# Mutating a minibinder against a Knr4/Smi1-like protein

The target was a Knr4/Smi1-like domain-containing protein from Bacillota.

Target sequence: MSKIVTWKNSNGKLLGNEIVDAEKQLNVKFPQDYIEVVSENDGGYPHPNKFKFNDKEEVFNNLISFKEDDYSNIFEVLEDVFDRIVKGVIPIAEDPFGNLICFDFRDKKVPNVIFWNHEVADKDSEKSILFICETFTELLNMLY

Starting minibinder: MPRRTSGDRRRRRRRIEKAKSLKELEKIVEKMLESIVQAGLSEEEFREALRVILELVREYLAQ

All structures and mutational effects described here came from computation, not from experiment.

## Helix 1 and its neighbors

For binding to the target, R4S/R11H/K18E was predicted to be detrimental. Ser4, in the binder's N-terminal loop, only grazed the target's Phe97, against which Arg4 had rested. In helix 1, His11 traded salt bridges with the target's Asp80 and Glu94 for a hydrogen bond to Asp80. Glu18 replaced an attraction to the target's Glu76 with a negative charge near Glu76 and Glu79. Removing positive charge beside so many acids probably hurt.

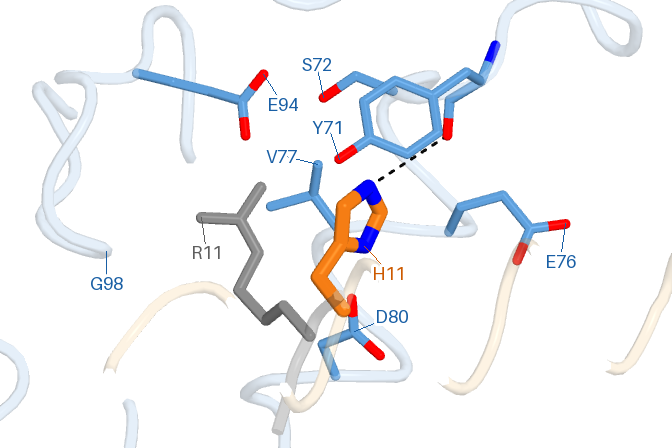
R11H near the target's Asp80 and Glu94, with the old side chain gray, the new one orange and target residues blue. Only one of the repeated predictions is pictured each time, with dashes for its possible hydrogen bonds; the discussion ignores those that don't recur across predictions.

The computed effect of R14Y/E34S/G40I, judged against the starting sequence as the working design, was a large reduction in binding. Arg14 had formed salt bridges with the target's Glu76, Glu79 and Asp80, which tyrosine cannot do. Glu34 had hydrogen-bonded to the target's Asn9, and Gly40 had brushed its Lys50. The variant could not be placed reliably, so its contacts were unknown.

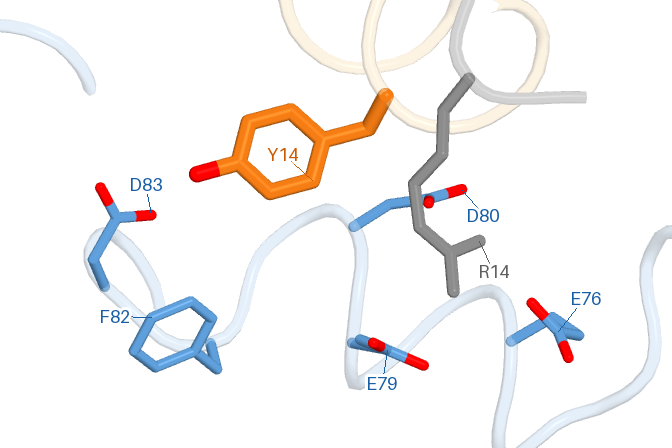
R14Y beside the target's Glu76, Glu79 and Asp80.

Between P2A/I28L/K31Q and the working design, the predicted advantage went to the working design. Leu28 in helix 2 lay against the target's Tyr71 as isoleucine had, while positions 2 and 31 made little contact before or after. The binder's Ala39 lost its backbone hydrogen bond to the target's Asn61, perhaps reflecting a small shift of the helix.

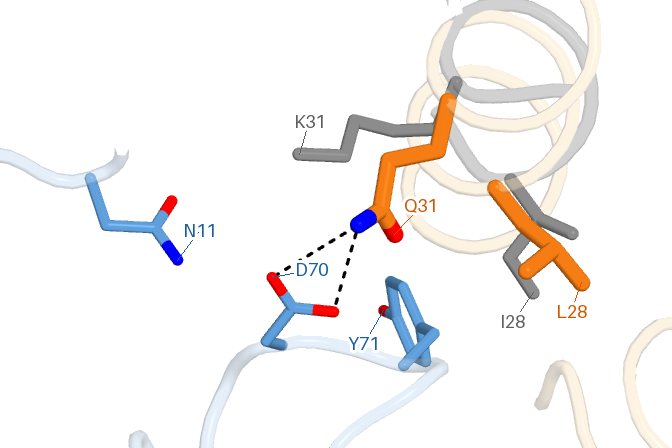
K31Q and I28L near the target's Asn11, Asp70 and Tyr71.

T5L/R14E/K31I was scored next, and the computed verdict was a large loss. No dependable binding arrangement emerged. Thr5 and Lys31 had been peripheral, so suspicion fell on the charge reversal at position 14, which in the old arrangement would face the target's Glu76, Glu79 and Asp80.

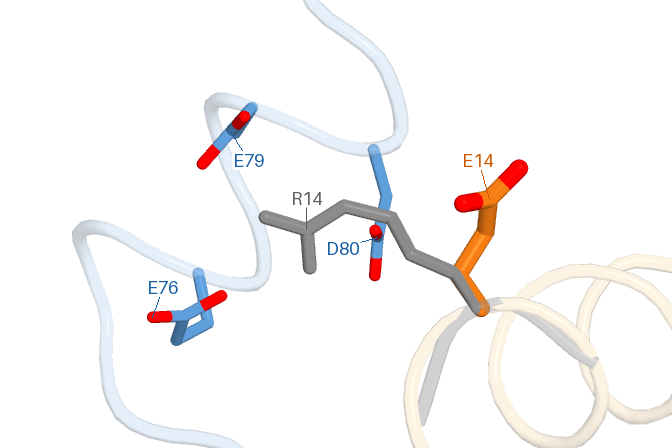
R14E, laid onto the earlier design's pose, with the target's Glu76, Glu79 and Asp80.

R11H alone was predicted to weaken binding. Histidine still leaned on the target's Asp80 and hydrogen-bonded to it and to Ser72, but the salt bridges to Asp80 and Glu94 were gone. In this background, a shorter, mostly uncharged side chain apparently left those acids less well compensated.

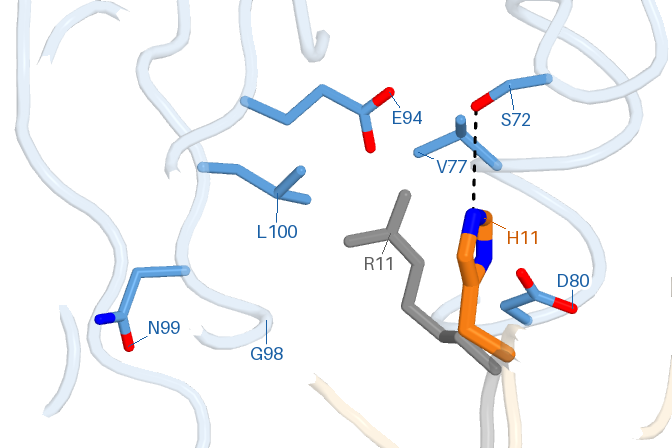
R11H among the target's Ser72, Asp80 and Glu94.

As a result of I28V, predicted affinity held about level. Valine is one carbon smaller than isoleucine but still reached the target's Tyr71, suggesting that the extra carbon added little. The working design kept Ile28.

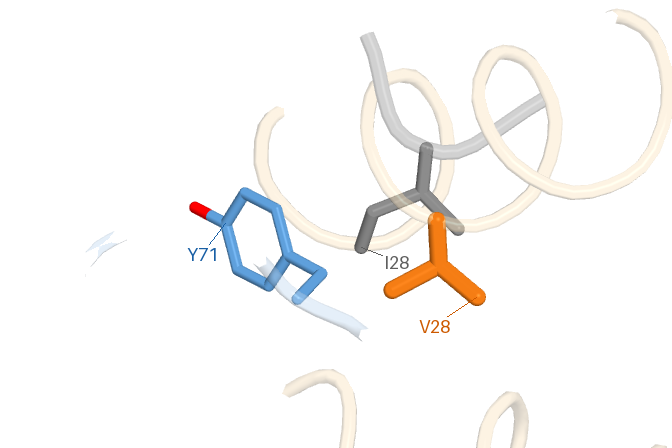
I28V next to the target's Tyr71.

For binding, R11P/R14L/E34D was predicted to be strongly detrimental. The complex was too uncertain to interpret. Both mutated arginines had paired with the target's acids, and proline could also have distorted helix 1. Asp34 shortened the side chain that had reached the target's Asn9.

####################

- What you need to do
Scan the listing above, and wherever a line holds the word "acids", copy it.

- Answer to the problem
For binding to the target, R4S/R11H/K18E was predicted to be detrimental. Ser4, in the binder's N-terminal loop, only grazed the target's Phe97, against which Arg4 had rested. In helix 1, His11 traded salt bridges with the target's Asp80 and Glu94 for a hydrogen bond to Asp80. Glu18 replaced an attraction to the target's Glu76 with a negative charge near Glu76 and Glu79. Removing positive charge beside so many acids probably hurt.
R11H alone was predicted to weaken binding. Histidine still leaned on the target's Asp80 and hydrogen-bonded to it and to Ser72, but the salt bridges to Asp80 and Glu94 were gone. In this background, a shorter, mostly uncharged side chain apparently left those acids less well compensated.
For binding, R11P/R14L/E34D was predicted to be strongly detrimental. The complex was too uncertain to interpret. Both mutated arginines had paired with the target's acids, and proline could also have distorted helix 1. Asp34 shortened the side chain that had reached the target's Asn9.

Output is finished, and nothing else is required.